I have come to know of them through QuiltArt, an online discussion group for art quilters and textile artists. Most of the ATC’s that I’ve traded with other artists are fabric based, though I have several that are paper or mixed media. So imagine my delight when we went to a local craft show recently and there was a lady there selling her photographs. They were all beautifully framed and lovely. What really caught my eye though was a little display rack on the table in front that said “Free. One per person”. She was giving away artist trading cards. Each one was a small photograph mounted on heavy weight paper and signed by the artist on the back. I was intrigued by some of her subject matter and the one I chose was a close-up of leaf veins with light coming from behind. The dark veins are silhouetted against a brilliant red and yellow field.

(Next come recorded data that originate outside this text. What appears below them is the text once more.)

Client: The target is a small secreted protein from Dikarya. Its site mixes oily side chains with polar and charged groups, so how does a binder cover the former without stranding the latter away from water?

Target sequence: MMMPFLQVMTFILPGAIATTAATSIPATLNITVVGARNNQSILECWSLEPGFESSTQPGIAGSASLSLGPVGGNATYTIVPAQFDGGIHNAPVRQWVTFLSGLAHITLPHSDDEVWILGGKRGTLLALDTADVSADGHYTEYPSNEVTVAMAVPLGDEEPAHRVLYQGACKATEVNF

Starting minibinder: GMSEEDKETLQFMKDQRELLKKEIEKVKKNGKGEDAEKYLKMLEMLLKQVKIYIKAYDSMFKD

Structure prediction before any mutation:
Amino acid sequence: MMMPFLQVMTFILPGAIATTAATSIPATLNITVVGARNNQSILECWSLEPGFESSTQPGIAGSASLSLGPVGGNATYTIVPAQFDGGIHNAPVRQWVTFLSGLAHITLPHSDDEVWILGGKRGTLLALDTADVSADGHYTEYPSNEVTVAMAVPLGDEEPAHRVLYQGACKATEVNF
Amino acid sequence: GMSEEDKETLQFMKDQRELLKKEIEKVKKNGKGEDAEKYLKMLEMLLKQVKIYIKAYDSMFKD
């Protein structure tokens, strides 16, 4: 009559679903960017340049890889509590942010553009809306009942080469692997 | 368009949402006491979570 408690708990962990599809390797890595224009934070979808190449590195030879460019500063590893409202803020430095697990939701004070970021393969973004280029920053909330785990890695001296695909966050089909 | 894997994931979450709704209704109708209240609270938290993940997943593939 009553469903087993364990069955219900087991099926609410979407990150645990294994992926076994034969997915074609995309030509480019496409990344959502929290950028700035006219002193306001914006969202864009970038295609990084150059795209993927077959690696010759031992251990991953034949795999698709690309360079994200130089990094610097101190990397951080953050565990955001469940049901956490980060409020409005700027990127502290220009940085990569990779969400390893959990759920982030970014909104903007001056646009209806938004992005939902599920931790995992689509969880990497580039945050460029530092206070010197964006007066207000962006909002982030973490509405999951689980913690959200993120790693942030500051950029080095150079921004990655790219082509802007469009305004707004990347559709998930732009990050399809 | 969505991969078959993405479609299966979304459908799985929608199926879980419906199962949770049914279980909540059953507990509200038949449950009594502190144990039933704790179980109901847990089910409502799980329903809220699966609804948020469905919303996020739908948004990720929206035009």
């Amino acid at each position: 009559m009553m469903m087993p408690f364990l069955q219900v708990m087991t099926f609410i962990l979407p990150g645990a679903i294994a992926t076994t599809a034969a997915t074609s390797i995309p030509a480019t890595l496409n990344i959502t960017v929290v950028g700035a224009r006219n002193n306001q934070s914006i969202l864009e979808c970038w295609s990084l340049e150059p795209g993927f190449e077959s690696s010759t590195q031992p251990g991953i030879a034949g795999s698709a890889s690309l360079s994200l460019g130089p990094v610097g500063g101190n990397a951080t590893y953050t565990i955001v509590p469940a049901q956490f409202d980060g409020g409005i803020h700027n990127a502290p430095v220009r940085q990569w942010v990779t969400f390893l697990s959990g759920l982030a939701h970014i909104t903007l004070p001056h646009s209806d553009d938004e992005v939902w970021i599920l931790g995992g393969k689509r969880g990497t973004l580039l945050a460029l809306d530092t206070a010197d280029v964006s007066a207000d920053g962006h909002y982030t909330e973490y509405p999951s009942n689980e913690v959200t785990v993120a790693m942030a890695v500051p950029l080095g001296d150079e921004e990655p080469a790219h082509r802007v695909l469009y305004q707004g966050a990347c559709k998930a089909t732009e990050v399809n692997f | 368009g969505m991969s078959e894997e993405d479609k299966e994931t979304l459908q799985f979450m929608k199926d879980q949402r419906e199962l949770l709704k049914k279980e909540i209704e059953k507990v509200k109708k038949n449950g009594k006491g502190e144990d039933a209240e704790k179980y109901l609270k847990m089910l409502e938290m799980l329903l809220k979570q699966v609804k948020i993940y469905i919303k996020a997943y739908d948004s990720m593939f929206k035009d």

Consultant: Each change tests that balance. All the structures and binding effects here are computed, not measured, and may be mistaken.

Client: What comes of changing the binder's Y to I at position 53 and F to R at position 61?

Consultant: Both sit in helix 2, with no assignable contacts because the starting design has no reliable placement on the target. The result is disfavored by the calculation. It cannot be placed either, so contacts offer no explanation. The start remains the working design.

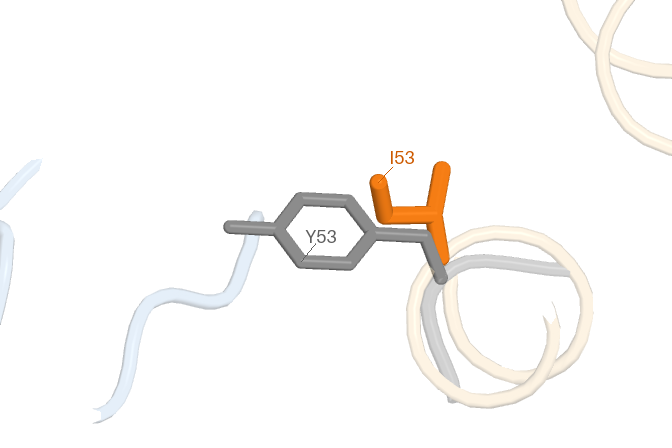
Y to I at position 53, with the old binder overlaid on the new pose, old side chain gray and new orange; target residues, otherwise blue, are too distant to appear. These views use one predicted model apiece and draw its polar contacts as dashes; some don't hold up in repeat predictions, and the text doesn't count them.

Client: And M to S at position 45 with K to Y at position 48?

Artist Trading CardsWe had a lovely discussion about ATC’s and I told her I might just send her one in return. She “made” the craft show for me and I cherish my wonderful leaf. So I set about making some cards that I could trade, little landscapes like I have been using on my postcards. But when I looked on the back of her card, there is only an address to her photo files and no contact info. Alas, I’ll need to do a little more research before I can send her a card.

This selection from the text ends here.